Un mantenimiento inadecuado de la bomba de calor podría provocar un aumento del 25% en las facturas de energía. Las baterías de intercambio descuidadas y sucias reducen la cantidad de flujo de aire que puede pasar por el sistema y pueden perjudicar el rendimiento. También vale la pena revisar el ventilador con regularidad para asegurar que no haya ningún tipo de residuos, como por ejemplo hojas atascadas. Tu bomba de calor, al igual que una caldera, debe ser revisada anualmente por un técnico cualificado.
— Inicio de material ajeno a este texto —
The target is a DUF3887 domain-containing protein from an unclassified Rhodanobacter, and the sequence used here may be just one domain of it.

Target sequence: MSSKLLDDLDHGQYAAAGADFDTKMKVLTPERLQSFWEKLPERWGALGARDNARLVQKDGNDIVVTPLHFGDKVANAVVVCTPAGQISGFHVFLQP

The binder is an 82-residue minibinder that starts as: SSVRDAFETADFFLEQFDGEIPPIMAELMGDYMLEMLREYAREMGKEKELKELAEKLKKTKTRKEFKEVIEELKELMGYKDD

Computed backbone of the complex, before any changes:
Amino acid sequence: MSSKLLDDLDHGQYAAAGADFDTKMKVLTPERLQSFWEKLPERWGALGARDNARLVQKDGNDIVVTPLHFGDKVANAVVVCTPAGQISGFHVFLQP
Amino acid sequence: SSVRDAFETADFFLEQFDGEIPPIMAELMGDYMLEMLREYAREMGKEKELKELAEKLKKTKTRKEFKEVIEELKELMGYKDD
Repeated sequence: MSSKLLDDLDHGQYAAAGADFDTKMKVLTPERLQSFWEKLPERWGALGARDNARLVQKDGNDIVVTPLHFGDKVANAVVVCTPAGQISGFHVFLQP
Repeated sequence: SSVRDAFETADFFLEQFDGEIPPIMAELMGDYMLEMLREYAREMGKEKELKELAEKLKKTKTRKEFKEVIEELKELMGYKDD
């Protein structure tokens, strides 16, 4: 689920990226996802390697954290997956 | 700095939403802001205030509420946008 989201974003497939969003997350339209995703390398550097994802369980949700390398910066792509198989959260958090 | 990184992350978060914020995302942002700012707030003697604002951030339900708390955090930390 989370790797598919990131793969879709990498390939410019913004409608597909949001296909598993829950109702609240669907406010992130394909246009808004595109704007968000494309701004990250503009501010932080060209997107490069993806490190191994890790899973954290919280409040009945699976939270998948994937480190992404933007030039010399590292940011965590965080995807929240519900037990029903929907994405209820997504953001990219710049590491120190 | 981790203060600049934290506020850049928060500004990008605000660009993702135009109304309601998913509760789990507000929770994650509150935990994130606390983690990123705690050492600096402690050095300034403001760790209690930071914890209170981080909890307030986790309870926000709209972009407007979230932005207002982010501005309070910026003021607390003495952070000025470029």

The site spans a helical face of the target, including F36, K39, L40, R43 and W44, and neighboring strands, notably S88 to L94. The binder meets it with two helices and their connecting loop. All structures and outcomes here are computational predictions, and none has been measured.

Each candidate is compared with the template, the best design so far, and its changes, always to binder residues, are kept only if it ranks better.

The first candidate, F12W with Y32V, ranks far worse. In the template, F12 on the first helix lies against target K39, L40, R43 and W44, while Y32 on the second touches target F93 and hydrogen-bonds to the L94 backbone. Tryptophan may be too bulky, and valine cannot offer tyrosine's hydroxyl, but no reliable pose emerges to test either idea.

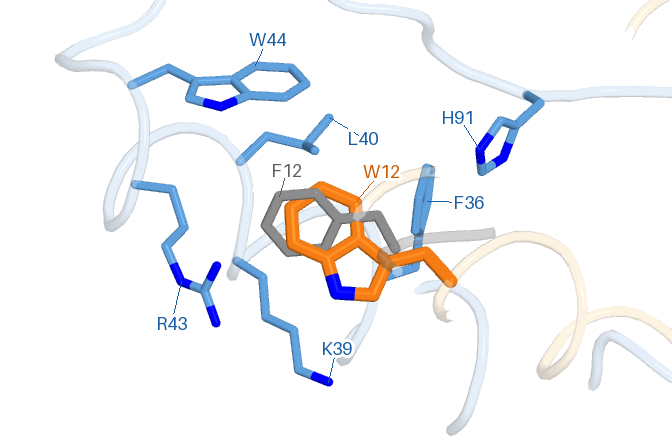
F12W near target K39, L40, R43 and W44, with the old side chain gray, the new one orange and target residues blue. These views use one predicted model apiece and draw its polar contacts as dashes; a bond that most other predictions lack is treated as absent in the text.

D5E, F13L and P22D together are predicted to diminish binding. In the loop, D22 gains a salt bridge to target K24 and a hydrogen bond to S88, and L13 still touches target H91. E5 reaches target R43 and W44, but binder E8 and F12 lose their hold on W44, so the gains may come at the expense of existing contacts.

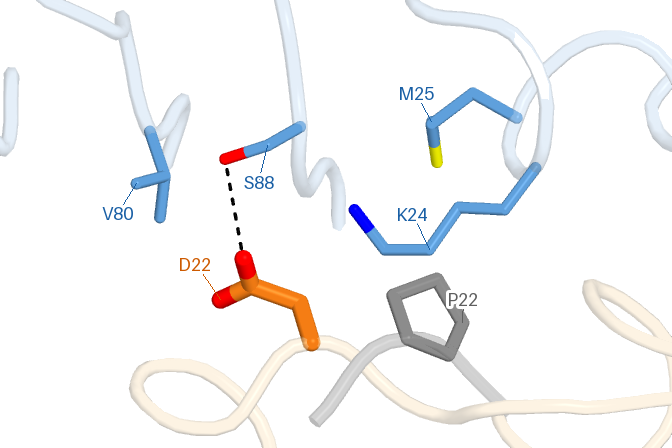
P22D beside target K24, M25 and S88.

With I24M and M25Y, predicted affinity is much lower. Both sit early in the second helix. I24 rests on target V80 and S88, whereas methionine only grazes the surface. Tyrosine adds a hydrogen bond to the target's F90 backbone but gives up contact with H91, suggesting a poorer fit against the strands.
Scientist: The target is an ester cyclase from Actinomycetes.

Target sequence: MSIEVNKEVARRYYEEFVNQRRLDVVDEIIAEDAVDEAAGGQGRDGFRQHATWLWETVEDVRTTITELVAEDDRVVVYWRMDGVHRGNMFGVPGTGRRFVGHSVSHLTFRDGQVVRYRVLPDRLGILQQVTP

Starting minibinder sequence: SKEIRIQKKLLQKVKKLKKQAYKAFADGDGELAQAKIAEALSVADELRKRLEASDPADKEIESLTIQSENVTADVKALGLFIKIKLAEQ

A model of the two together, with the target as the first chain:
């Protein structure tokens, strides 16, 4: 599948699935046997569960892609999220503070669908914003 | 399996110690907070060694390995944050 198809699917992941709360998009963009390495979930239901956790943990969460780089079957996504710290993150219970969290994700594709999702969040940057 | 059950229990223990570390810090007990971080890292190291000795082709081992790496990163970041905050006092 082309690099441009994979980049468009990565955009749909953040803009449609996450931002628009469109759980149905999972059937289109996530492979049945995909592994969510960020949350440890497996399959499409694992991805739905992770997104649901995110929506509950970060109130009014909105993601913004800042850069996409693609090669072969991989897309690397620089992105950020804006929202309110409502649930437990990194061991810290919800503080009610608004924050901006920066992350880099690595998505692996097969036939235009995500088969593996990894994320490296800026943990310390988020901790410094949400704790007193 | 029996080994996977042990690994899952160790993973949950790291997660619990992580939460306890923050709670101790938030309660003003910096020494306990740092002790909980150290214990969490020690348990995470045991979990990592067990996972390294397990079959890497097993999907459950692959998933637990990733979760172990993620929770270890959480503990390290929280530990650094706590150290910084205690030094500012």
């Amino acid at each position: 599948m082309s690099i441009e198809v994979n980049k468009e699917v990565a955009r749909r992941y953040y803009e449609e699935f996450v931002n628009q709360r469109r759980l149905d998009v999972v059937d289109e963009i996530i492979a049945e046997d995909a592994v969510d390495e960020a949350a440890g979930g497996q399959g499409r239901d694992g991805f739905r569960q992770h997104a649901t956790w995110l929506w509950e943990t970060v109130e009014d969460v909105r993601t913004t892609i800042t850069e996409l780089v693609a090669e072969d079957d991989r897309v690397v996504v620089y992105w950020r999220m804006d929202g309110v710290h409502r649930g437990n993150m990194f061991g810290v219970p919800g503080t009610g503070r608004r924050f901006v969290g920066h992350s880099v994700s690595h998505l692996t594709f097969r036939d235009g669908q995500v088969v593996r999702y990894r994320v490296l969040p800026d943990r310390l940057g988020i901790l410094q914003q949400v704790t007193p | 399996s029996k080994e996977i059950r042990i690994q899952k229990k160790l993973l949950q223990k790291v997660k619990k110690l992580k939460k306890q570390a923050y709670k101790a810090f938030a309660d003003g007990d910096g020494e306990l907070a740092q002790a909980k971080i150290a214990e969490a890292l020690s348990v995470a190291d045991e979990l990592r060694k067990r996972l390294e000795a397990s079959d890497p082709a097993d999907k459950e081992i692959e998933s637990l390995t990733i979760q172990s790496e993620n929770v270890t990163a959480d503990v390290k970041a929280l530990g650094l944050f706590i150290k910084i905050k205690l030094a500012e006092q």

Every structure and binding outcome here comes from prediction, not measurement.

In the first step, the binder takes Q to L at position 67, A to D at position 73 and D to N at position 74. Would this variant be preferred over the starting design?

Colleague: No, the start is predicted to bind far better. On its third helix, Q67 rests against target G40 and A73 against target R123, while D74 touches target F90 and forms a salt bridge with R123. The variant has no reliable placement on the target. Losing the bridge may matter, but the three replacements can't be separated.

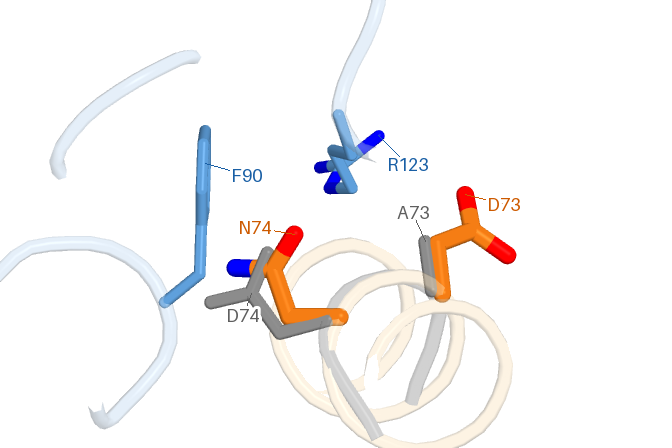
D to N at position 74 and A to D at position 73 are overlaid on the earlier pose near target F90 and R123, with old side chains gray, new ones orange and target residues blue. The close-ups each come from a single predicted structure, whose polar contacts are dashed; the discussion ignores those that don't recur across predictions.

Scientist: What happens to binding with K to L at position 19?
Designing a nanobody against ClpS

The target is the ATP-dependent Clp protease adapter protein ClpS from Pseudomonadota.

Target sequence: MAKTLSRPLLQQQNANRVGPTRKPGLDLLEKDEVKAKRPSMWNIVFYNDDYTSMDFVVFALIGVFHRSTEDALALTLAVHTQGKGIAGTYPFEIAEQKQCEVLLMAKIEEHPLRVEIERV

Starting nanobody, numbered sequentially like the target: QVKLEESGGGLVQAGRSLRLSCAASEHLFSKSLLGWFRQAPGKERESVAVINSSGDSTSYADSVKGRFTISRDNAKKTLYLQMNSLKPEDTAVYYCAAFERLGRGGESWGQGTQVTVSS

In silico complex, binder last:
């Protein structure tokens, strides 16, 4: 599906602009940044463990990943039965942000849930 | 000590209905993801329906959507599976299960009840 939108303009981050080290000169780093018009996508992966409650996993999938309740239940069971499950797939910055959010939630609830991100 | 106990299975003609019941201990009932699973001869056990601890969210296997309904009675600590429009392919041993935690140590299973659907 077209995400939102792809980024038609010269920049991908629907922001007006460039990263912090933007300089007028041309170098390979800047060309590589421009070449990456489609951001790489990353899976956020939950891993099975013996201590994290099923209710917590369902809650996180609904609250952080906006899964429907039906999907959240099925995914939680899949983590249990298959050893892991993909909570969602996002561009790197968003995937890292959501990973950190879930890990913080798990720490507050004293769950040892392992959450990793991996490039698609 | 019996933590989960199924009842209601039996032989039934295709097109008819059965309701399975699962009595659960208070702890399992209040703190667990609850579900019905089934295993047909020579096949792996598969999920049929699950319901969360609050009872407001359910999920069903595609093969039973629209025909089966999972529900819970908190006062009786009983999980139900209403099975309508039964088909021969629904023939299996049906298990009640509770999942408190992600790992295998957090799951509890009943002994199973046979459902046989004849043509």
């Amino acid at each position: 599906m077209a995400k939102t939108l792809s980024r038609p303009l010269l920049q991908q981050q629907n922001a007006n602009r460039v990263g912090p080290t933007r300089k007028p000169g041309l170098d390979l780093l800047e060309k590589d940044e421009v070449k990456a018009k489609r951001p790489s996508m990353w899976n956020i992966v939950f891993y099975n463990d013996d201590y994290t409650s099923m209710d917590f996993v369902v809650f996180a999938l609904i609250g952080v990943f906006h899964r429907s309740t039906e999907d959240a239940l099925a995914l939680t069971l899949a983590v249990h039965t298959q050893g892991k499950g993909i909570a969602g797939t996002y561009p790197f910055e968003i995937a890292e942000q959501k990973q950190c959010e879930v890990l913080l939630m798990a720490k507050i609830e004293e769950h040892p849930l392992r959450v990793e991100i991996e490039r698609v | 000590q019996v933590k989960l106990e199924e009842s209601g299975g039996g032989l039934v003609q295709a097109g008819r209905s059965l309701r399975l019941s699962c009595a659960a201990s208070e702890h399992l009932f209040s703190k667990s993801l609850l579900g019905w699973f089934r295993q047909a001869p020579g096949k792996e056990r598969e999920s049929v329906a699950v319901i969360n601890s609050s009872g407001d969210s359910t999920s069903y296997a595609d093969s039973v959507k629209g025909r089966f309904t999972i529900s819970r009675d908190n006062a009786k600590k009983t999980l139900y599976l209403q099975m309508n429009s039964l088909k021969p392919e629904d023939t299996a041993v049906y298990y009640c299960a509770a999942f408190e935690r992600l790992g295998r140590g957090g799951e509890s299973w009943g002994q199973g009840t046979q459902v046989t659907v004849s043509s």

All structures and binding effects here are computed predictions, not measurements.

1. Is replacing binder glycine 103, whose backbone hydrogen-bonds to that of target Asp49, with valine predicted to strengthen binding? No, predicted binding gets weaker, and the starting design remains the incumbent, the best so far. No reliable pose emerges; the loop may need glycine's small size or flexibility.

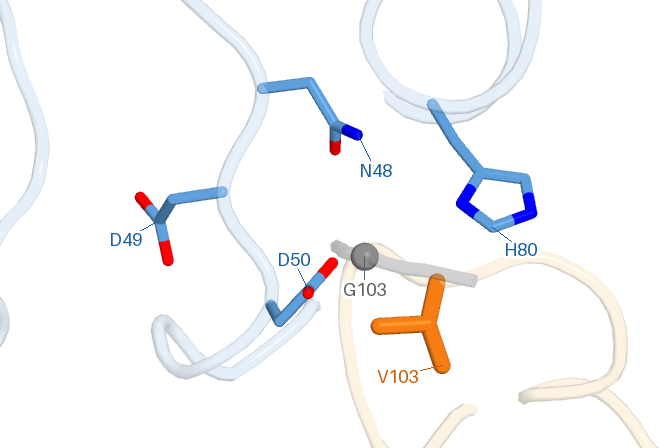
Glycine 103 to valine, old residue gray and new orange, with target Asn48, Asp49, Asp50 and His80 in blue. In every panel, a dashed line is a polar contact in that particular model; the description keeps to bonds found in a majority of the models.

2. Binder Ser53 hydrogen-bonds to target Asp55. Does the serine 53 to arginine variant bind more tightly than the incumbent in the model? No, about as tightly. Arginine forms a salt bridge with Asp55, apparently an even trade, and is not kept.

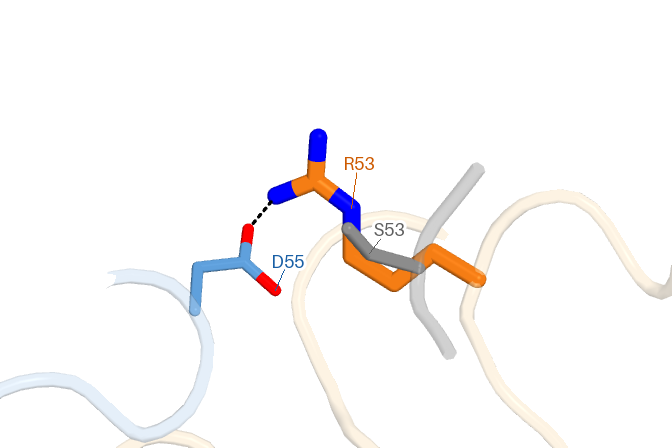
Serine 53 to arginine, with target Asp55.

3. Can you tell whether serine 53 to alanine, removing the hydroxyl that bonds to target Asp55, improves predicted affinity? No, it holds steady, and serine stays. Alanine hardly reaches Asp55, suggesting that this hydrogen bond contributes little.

Por último, las bombas de calor tienen la capacidad de combinarse con paneles solares fotovoltaicos. Al utilizar la electricidad que se produce en el lugar, se podría reducir la factura de energía y al mismo tiempo disminuir la huella de carbono. Se ha comprobado que el uso de paneles solares fotovoltaicos podría reducir los costos de funcionamiento de la bomba de calor hasta en un 40%. Aunque la instalación de paneles solares fotovoltaicos requiere una inversión, es seguro que se recupera el costo en unos pocos años.

Además, si se desea reducir el consumo de electricidad, hay otras cosas que se pueden intentar que no necesariamente implican a la bomba de calor. Por ejemplo, hay algunos electrodomésticos, como la lavadora y el lavavajillas, que deben usarse cuando estén llenos. Es mejor lavar una carga completa en lugar de varias pequeñas.